Tiémoko Antoine Assalé, ancien député et maire de Tiassalé, est attendu ce mercredi 22 avril 2026 à la Préfecture de police d’Abidjan. La convocation, qui ne précise pas les motifs, le désigne en qualité de président du mouvement politique Aujourd’hui et Demain, la Côte d’Ivoire (ADCI). Cette démarche intervient dans un contexte où l’intéressé multiplie prises de position, critiques et dénonciations sur des sujets liés au quotidien des Ivoiriens.

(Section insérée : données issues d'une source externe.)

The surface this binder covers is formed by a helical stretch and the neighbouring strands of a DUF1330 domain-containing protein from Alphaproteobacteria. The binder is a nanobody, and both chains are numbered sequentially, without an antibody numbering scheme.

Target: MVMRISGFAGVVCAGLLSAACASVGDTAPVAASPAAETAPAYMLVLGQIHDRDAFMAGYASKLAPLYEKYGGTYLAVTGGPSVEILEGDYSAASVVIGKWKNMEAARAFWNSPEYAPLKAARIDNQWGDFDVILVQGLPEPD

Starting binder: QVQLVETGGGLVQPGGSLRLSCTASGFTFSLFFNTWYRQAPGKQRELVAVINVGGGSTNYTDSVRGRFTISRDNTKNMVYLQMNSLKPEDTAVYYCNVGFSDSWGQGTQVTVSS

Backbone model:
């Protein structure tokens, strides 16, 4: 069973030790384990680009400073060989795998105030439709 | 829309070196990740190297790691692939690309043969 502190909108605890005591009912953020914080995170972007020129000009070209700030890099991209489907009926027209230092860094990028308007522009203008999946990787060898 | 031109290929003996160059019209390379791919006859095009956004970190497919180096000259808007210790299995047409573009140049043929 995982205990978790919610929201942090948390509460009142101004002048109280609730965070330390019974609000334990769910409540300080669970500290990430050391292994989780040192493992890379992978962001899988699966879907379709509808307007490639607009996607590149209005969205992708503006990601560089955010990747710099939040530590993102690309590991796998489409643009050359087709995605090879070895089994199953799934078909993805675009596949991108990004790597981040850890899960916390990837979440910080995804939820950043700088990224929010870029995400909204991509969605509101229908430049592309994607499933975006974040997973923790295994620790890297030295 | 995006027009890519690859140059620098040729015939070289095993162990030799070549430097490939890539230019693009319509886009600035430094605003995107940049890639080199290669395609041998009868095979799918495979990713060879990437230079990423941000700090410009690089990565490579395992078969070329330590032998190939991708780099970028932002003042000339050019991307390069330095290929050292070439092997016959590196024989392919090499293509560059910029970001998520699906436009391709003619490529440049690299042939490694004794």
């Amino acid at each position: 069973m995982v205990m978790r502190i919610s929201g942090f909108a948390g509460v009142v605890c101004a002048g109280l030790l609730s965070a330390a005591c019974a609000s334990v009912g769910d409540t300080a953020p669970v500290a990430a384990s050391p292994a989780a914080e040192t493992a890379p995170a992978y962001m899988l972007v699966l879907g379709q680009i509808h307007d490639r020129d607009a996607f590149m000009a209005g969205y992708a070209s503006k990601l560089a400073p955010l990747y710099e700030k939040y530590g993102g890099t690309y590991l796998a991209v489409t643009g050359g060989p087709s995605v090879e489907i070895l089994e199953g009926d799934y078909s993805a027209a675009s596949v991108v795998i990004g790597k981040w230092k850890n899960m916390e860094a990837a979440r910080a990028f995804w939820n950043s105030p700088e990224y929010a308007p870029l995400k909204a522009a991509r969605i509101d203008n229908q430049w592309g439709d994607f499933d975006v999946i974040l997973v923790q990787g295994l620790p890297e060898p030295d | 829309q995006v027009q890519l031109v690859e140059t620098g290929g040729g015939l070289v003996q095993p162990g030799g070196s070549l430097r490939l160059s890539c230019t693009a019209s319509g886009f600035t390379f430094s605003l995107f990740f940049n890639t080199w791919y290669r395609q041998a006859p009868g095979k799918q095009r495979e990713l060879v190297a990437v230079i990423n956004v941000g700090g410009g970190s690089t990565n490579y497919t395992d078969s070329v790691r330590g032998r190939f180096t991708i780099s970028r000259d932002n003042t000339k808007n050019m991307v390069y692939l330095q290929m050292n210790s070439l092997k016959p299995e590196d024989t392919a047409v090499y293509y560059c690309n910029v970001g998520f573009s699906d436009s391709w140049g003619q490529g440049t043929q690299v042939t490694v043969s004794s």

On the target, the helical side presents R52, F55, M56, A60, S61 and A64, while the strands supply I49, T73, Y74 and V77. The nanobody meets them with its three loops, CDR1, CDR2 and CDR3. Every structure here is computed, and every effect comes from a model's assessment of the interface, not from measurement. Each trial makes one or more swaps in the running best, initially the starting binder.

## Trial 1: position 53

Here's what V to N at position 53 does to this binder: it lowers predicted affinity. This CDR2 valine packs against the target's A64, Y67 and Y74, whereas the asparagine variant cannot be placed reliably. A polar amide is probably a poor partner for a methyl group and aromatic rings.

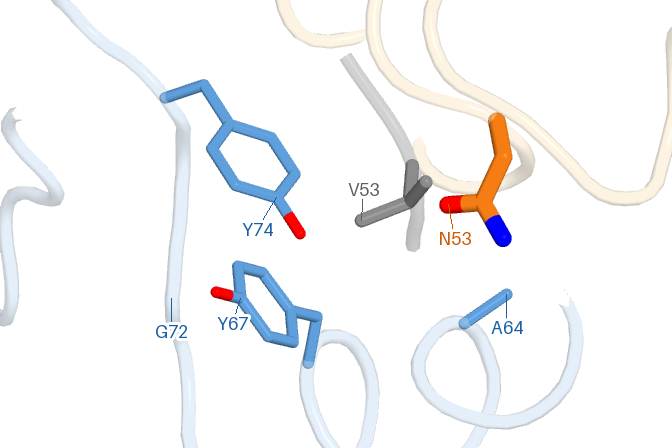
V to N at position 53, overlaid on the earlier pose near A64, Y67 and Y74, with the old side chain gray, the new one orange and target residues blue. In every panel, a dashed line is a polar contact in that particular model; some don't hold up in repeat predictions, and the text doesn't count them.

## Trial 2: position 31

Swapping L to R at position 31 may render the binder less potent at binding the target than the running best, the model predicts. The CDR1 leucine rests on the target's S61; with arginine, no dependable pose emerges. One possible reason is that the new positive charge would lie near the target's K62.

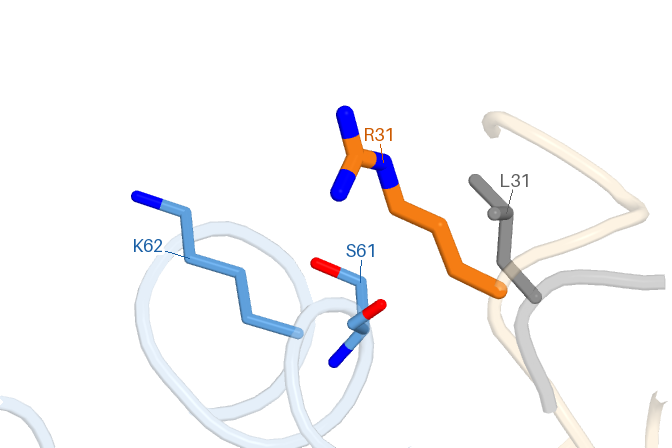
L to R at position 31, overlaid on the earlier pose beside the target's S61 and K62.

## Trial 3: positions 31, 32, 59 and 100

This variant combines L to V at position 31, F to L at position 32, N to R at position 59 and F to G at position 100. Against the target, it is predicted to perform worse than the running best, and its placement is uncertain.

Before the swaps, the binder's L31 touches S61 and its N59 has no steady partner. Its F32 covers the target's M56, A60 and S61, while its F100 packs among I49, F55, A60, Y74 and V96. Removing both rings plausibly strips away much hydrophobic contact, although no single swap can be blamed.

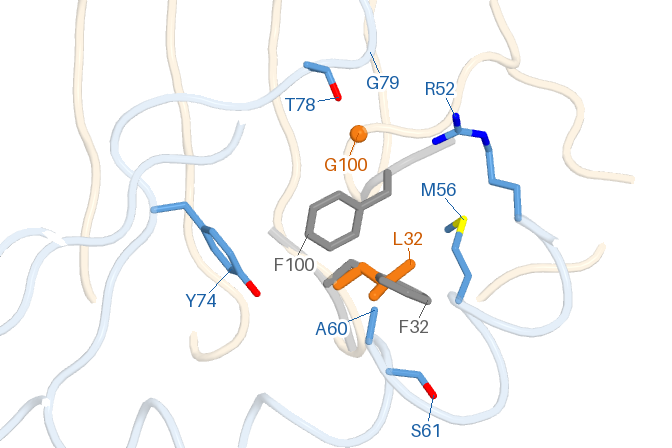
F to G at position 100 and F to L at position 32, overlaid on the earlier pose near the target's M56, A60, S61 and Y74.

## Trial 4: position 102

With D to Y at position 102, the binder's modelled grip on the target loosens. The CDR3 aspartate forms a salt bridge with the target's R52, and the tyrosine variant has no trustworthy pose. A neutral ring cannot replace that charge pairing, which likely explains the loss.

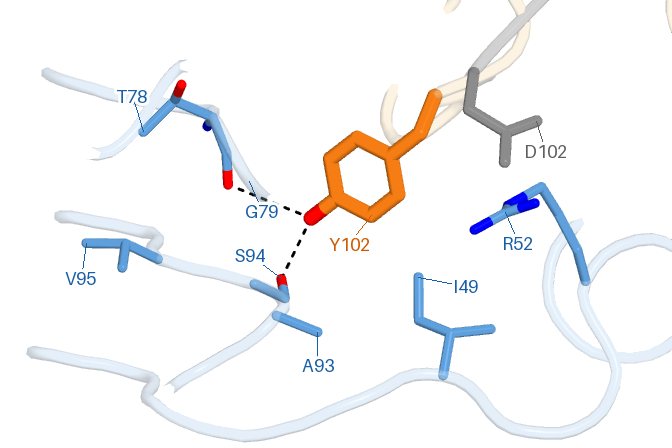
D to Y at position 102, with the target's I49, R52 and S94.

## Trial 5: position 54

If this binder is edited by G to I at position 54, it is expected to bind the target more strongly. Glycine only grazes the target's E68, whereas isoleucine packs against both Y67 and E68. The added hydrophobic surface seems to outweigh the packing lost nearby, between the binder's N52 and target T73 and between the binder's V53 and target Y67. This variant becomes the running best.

Dans un communiqué publié le 20 avril 2026, son mouvement politique a tenu à rassurer l’opinion : Tiémoko Antoine Assalé répondra à cette convocation. L’ADCI affirme également son soutien à son président et indique suivre de près l’évolution de la situation en collaboration avec ses avocats. Le parti appelle par ailleurs ses militants à rester mobilisés en vue de la rentrée politique prévue le 2 mai prochain.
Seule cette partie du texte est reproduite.